*** Data shown Section Begins ***
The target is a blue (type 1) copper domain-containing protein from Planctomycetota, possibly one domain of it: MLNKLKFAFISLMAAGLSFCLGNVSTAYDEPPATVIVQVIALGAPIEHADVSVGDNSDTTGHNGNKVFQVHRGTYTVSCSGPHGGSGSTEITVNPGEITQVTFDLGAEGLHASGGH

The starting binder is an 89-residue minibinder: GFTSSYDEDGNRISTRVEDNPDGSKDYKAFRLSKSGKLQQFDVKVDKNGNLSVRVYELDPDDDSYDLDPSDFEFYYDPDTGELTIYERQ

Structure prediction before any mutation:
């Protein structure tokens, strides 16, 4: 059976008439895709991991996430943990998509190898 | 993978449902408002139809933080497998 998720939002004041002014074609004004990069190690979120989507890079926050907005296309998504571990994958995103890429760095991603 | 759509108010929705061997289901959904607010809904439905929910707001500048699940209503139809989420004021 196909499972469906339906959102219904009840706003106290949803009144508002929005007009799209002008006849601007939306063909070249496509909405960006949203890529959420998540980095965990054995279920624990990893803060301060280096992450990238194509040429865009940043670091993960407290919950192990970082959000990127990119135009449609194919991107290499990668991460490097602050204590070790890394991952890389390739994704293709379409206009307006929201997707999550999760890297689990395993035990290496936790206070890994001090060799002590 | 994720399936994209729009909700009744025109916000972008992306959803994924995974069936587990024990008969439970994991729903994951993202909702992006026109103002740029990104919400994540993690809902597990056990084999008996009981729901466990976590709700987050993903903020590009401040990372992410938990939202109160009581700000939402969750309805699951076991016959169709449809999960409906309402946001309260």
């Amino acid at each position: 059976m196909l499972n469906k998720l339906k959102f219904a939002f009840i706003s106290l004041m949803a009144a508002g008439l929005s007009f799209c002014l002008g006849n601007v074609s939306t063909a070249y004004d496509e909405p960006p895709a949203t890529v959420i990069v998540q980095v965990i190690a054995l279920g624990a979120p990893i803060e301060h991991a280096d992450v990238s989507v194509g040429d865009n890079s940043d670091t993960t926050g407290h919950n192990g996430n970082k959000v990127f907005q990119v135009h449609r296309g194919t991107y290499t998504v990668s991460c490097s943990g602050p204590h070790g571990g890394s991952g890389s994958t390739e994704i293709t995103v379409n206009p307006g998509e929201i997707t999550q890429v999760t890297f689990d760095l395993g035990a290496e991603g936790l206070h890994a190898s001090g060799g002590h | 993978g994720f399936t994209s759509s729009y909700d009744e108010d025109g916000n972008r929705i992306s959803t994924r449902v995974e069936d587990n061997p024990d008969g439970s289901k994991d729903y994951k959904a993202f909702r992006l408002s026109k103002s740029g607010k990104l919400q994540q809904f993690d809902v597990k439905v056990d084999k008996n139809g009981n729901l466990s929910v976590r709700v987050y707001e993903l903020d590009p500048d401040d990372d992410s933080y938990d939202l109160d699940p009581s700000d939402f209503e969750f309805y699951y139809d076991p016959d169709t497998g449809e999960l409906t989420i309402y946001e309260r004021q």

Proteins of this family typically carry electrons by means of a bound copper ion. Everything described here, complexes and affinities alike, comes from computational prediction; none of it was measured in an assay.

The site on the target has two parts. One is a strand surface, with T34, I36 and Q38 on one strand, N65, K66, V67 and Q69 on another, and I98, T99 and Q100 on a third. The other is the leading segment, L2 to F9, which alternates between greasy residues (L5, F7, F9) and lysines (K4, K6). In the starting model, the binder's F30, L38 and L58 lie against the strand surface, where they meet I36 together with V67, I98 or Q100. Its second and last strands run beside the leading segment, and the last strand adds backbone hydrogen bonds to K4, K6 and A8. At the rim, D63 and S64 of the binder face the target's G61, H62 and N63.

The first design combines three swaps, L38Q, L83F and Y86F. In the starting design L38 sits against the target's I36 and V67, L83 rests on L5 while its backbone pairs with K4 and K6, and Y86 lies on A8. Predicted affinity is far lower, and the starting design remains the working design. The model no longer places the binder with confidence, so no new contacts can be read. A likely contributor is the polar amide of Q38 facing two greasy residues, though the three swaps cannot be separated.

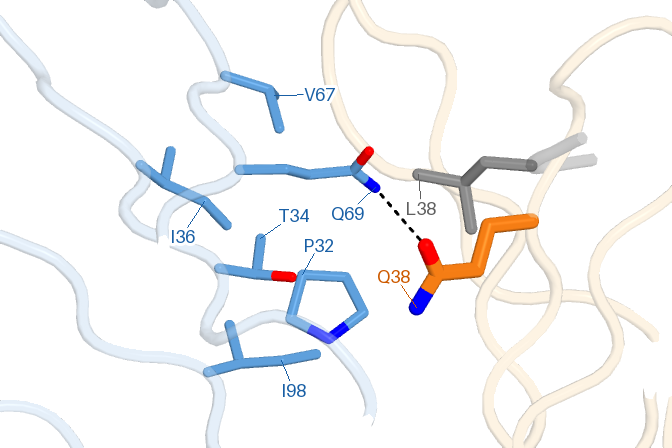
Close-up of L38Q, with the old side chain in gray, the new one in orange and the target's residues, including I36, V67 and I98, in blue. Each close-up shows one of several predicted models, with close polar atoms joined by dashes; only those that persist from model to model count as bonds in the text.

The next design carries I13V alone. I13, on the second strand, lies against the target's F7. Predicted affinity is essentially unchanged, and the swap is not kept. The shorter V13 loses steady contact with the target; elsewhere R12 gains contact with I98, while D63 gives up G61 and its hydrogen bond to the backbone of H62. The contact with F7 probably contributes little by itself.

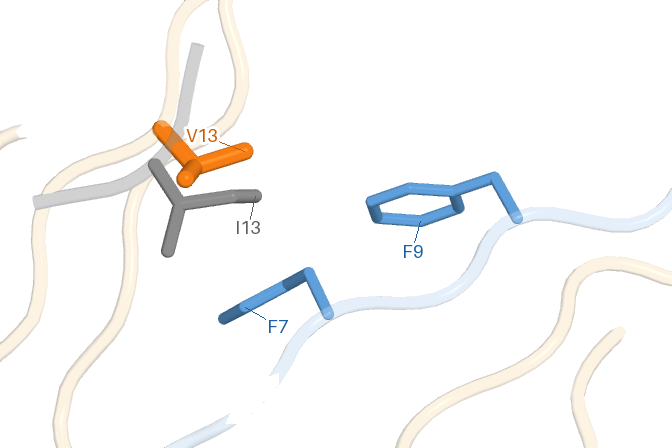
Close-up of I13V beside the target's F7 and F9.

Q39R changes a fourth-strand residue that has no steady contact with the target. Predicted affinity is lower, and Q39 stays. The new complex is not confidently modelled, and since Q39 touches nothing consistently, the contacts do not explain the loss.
*** Data shown Section Ends ***
*** Data shown Section Begins ***
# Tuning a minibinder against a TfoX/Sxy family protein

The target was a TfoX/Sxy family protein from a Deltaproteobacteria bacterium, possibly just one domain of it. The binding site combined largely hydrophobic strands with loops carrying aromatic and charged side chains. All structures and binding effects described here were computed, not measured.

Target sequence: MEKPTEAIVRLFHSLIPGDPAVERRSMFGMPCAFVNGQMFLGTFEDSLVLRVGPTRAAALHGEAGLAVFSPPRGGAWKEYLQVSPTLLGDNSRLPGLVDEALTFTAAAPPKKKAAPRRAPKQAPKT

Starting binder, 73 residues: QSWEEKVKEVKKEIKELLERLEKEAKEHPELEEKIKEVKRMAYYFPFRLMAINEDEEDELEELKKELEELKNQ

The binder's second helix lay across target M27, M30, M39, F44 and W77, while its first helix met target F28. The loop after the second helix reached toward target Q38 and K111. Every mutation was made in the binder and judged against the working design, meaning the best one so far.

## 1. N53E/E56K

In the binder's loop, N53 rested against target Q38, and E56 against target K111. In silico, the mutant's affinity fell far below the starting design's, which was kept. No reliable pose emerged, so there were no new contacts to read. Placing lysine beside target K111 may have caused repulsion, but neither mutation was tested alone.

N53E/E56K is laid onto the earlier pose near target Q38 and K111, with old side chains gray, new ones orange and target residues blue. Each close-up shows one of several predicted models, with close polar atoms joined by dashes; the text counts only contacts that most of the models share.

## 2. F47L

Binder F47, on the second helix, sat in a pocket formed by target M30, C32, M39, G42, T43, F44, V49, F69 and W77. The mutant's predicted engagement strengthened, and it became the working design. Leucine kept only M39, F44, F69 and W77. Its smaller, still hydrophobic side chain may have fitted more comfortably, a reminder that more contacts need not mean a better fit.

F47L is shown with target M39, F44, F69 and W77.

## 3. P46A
*** Data shown Section Ends ***
Work task: From the material above, set down exactly the lines between the line holding "The target is" and the line holding "Structure prediction before", inclusive. Include nothing else.

Exercise output:
The target is a blue (type 1) copper domain-containing protein from Planctomycetota, possibly one domain of it: MLNKLKFAFISLMAAGLSFCLGNVSTAYDEPPATVIVQVIALGAPIEHADVSVGDNSDTTGHNGNKVFQVHRGTYTVSCSGPHGGSGSTEITVNPGEITQVTFDLGAEGLHASGGH

The starting binder is an 89-residue minibinder: GFTSSYDEDGNRISTRVEDNPDGSKDYKAFRLSKSGKLQQFDVKVDKNGNLSVRVYELDPDDDSYDLDPSDFEFYYDPDTGELTIYERQ

Structure prediction before any mutation:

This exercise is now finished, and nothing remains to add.